Voilà comment fonctionne une telle panique : les investisseurs, pour une raison ou pour une autre, craignent qu'un pays ne se retrouve en défaut de paiement de sa dette. Cela les rend peu disposés à acheter les obligations de ce pays, ou du moins tant que ce pays ne leur offre pas un taux d'intérêt très élevé. Et le fait que ce pays doive proposer sa dette à des taux d'intérêt élevés empire ses perspectives budgétaires, ce qui rend le défaut plus probable, de sorte que la crise de confiance devient une prophétie qui se réalise d'elle-même. Et ce faisant, elle devient une crise bancaire par la même occasion, vu que les banques du pays investissent généralement lourdement dans la dette publique.

Maintenant, un pays ayant sa propre monnaie, comme la Grande-Bretagne, peut court-circuiter ce processus : si nécessaire, la Banque d'Angleterre peut intervenir pour acheter une dette publique avec de l'argent nouvellement créé.
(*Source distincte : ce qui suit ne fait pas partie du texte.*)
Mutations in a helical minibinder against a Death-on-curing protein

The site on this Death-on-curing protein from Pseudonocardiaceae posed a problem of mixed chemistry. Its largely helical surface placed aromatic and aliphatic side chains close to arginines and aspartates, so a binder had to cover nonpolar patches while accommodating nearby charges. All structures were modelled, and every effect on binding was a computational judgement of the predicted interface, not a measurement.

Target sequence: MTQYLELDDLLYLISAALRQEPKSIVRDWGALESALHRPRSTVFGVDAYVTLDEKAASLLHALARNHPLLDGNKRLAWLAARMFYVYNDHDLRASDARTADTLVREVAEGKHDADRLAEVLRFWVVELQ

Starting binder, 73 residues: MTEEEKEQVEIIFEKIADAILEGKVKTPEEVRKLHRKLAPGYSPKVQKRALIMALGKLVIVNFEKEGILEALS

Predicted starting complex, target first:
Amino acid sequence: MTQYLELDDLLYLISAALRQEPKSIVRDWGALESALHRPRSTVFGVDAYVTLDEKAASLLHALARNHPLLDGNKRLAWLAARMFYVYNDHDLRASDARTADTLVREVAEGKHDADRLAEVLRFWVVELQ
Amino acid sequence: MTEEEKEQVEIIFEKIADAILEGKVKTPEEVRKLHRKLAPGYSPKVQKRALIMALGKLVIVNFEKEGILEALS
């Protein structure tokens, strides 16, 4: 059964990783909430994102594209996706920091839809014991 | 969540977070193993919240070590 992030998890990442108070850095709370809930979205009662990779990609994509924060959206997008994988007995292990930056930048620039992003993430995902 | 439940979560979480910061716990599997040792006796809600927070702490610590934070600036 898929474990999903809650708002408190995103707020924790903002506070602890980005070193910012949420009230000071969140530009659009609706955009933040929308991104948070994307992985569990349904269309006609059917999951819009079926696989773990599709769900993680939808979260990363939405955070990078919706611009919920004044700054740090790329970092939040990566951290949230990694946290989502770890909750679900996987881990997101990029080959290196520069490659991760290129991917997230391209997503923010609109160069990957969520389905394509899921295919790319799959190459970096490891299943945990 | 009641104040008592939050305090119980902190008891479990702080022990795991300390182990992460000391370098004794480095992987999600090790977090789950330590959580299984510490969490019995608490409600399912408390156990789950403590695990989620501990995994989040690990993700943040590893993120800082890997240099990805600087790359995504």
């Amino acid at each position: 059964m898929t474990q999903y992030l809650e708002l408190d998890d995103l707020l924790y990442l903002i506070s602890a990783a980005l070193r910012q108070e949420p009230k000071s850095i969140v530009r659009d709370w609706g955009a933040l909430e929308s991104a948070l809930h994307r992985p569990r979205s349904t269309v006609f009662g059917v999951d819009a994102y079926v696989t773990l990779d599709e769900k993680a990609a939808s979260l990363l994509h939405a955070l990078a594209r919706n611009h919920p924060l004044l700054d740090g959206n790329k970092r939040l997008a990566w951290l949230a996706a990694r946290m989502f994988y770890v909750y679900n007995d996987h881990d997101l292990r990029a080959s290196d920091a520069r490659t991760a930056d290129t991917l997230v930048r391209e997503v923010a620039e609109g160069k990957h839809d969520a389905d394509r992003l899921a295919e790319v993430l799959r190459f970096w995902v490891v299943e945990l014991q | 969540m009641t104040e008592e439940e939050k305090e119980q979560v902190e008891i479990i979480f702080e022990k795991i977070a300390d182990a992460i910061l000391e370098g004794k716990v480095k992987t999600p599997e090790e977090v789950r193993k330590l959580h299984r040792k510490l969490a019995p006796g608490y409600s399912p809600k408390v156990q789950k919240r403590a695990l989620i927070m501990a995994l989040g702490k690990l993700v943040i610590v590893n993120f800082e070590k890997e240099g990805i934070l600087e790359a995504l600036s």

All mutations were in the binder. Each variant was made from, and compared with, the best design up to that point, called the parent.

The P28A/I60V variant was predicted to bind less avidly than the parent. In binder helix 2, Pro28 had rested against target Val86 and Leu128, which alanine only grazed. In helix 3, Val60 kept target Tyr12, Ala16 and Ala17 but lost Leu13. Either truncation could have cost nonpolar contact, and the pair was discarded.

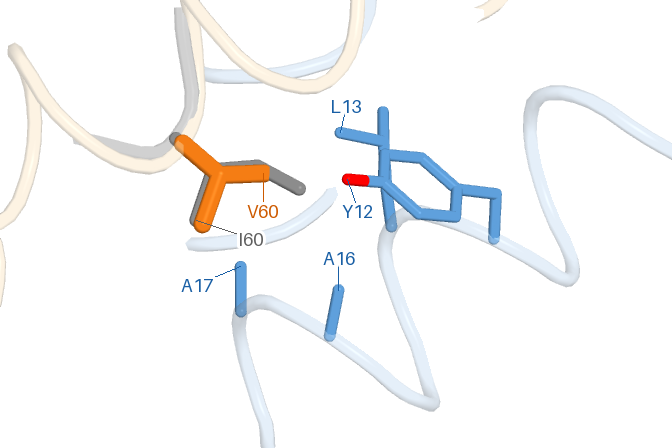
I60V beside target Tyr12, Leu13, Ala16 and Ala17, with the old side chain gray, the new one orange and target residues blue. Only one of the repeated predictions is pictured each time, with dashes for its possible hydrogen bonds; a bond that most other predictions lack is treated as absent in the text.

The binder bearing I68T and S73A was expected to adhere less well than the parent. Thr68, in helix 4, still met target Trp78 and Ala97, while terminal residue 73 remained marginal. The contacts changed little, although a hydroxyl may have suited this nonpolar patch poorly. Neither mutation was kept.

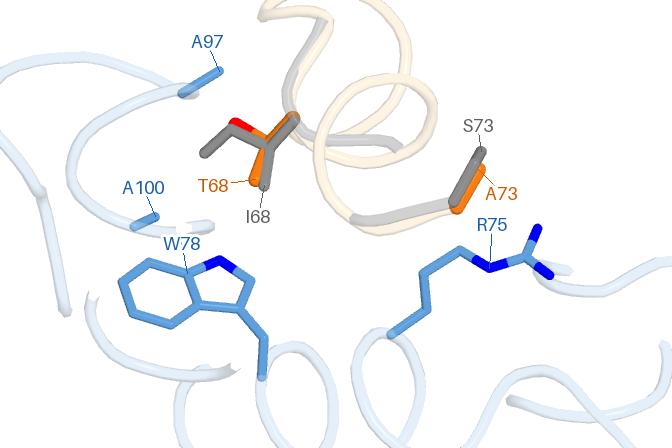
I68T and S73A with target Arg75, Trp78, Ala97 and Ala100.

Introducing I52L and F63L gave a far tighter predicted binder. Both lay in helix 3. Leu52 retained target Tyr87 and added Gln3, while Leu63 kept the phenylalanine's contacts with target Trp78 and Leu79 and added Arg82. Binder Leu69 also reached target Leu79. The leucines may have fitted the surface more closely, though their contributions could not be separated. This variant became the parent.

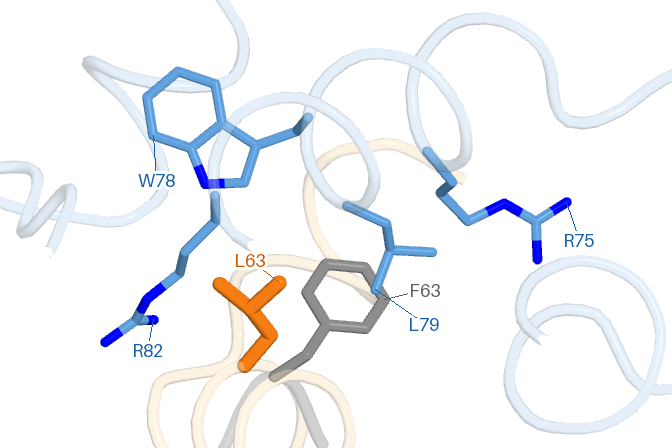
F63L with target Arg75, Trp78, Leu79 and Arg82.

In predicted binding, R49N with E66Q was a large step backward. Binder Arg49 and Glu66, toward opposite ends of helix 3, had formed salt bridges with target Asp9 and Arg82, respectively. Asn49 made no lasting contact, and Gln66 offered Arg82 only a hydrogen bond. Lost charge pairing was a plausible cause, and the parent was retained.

Cela peut entraîner une inflation (bien que même cela soit peu probable quand l'économie est en berne), mais l'inflation représente une menace bien plus faible pour les investisseurs qu'un défaut de paiement pur et simple. Néanmoins, l'Espagne et l'Italie ont adopté l'euro, et n'ont plus leur propre monnaie. Par conséquent, la menace d'une crise auto-réalisatrice est tout à fait réelle – et les taux d'intérêt sur les dettes espagnole et italienne sont deux fois plus importants que les taux d'intérêt sur la dette britannique.

Ce qui nous ramène à l'impeccable BCE.

Ce que M. Trichet et ses collègues devraient être en train de faire est d'acheter les dettes espagnole et italienne – c'est-à-dire, ils devraient être en train de faire ce que ces pays feraient eux-mêmes s'ils avaient encore leurs propres monnaies. En fait, c'est exactement ce que la BCE avait commencé à faire il y a quelques semaines, entraînant un répit temporaire pour ces pays. Mais la BCE a immédiatement été confrontée à une sévère pression de la part des moralisateurs, qui détestent l'idée de laisser des pays s'en tirer à bon compte avec leurs soi-disant péchés budgétaires. Et l'idée que les moralisateurs vont bloquer tout nouveau sauvetage a ravivé la panique des marchés.

À ce problème s'ajoute l'obsession de la BCE de maintenir ses résultats « impeccables » en matière de stabilité des prix : à une époque où l'Europe a désespérément besoin d'une reprise solide, et où une inflation modeste serait vraiment utile, la banque a au contraire durci sa politique monétaire, en essayant de parer des risques d'inflation qui n'existent que dans son imagination.
Et maintenant la situation devient critique. On ne parle pas ici d'une crise qui se déroulera dans un an ou deux : ce pourrait être une question de jours avant que cette chose ne se produise. Et si c'est le cas, le monde entier en souffrira.

Alors la BCE va-t-elle faire ce qui doit être fait, c'est-à-dire prêter librement et baisser les taux ? Ou bien les dirigeants européens vont-ils continuer à vouloir punir les débiteurs pour s'en sortir ? Le monde entier retient son souffle.